Directions for this task
Go through the entries below. Copy each line in which "What" appears.

Material supplied
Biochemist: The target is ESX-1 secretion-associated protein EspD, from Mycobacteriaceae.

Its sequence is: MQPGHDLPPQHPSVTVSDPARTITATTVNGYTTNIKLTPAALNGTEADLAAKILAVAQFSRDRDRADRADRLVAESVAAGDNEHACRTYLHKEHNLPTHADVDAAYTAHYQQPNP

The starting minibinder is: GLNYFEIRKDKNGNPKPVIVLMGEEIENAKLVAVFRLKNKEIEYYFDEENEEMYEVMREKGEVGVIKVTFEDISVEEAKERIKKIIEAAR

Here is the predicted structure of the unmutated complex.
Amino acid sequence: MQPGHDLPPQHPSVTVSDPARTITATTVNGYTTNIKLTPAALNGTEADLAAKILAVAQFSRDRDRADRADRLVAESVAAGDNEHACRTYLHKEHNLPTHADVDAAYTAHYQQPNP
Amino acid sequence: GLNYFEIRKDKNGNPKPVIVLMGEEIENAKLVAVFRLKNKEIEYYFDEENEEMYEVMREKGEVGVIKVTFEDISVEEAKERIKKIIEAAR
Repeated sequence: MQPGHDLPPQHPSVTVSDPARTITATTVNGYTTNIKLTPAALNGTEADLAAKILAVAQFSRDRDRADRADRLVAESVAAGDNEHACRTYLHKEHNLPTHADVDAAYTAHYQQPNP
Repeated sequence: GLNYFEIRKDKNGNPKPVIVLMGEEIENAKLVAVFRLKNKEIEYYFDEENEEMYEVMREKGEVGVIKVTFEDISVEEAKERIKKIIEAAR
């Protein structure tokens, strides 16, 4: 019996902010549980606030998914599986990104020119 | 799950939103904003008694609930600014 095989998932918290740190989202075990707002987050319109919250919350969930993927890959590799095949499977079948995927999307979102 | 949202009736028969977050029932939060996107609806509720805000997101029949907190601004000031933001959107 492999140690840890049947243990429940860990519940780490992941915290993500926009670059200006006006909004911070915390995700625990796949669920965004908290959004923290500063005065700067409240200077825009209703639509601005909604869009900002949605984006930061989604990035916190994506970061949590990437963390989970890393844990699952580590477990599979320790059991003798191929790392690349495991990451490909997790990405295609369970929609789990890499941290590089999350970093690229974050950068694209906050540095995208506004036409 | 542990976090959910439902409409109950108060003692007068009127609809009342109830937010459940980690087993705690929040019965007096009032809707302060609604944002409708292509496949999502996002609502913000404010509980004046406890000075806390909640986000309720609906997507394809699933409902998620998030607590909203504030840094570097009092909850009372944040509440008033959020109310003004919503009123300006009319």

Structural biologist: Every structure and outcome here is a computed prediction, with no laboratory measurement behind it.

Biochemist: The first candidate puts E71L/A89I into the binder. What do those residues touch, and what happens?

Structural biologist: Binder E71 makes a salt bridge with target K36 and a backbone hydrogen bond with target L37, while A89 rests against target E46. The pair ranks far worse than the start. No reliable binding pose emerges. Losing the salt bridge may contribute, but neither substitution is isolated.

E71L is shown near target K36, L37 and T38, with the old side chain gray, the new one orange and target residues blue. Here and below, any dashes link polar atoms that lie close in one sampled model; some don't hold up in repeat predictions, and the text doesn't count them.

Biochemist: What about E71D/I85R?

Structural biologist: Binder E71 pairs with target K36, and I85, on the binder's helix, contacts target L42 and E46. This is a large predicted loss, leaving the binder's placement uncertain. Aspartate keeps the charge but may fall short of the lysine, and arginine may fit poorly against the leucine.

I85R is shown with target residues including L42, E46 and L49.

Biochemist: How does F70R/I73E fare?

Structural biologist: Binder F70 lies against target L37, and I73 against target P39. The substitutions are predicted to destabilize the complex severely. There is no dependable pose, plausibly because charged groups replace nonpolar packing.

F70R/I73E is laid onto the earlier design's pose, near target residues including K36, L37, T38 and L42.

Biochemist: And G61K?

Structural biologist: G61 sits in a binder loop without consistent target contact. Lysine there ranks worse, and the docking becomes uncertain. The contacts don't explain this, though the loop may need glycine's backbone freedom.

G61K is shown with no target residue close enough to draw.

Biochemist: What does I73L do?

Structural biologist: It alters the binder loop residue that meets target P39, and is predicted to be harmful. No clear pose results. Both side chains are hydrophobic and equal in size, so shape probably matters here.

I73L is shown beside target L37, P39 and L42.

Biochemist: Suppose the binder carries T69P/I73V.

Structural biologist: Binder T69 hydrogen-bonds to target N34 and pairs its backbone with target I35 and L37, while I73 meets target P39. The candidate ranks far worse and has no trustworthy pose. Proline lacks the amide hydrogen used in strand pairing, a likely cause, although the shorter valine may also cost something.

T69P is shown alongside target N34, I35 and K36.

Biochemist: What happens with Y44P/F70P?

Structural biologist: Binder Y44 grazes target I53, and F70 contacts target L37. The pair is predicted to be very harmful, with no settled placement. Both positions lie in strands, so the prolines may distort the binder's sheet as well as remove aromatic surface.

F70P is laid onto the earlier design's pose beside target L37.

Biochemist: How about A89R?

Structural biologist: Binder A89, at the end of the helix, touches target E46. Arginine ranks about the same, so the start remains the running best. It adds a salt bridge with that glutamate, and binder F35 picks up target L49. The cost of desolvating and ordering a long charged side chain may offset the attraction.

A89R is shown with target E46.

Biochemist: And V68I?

--

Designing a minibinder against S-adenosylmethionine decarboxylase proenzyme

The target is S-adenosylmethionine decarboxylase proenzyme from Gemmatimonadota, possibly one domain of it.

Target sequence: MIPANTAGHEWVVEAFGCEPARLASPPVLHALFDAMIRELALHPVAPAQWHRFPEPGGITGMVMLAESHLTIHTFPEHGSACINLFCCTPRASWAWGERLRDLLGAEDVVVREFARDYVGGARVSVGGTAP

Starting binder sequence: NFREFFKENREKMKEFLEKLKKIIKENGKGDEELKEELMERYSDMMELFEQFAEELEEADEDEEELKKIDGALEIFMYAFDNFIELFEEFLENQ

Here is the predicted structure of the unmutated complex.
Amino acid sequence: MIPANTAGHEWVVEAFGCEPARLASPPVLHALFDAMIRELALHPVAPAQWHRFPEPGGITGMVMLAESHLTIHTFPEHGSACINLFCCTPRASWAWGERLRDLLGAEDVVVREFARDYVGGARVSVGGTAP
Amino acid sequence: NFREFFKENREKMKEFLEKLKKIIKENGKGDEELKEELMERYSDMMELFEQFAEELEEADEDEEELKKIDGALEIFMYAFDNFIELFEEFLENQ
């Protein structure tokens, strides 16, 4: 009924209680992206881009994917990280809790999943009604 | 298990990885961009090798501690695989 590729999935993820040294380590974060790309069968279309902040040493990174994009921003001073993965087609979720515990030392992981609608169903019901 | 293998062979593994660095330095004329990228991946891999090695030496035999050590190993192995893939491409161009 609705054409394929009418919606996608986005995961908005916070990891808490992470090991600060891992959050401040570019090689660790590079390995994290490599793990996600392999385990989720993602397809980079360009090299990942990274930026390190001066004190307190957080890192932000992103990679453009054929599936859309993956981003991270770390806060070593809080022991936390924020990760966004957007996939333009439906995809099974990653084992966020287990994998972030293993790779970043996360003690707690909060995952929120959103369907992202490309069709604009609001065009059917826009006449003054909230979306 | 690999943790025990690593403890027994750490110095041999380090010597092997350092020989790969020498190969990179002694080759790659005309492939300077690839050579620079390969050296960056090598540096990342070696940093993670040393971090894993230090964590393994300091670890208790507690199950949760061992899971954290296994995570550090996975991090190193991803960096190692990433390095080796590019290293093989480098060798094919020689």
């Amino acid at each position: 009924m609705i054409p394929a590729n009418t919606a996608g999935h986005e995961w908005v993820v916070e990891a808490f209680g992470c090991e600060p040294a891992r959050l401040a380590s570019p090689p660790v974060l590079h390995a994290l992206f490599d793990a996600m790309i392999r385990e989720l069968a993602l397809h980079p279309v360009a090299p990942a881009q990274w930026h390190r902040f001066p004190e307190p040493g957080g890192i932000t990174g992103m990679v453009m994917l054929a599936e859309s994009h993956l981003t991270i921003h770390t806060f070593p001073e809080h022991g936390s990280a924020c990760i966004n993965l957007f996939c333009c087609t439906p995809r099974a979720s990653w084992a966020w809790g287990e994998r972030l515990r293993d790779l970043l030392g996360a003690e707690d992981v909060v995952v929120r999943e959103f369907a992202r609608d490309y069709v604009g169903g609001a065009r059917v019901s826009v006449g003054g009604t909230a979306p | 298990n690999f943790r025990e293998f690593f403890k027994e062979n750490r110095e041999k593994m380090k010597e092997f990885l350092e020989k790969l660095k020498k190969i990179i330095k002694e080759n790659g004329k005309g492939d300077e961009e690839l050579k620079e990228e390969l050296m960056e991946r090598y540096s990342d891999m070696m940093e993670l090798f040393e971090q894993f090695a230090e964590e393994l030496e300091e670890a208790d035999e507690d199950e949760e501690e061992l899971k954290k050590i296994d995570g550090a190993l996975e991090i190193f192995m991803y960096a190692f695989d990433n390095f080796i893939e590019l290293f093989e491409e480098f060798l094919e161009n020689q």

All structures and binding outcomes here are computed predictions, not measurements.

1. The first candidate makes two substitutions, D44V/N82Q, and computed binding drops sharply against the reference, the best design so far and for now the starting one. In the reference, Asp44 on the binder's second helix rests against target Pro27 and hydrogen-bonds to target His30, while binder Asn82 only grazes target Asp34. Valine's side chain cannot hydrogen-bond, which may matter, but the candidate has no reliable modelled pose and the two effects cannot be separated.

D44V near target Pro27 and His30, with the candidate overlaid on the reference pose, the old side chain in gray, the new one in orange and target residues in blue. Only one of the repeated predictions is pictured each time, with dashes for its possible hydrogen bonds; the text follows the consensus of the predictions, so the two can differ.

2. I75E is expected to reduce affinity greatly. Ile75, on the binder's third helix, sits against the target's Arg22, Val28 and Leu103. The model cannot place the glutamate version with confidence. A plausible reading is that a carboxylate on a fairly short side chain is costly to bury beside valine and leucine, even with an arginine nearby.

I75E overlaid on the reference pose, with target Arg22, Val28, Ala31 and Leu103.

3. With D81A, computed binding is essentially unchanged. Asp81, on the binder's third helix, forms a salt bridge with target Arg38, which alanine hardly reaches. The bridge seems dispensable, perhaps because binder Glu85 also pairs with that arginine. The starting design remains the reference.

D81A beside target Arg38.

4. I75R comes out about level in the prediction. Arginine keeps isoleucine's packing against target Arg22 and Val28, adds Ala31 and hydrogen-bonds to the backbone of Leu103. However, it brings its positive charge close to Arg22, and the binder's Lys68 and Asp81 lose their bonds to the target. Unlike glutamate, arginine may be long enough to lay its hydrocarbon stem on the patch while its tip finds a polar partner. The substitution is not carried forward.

Response below
Biochemist: The first candidate puts E71L/A89I into the binder. What do those residues touch, and what happens?
Biochemist: What about E71D/I85R?
Biochemist: What does I73L do?
Biochemist: What happens with Y44P/F70P?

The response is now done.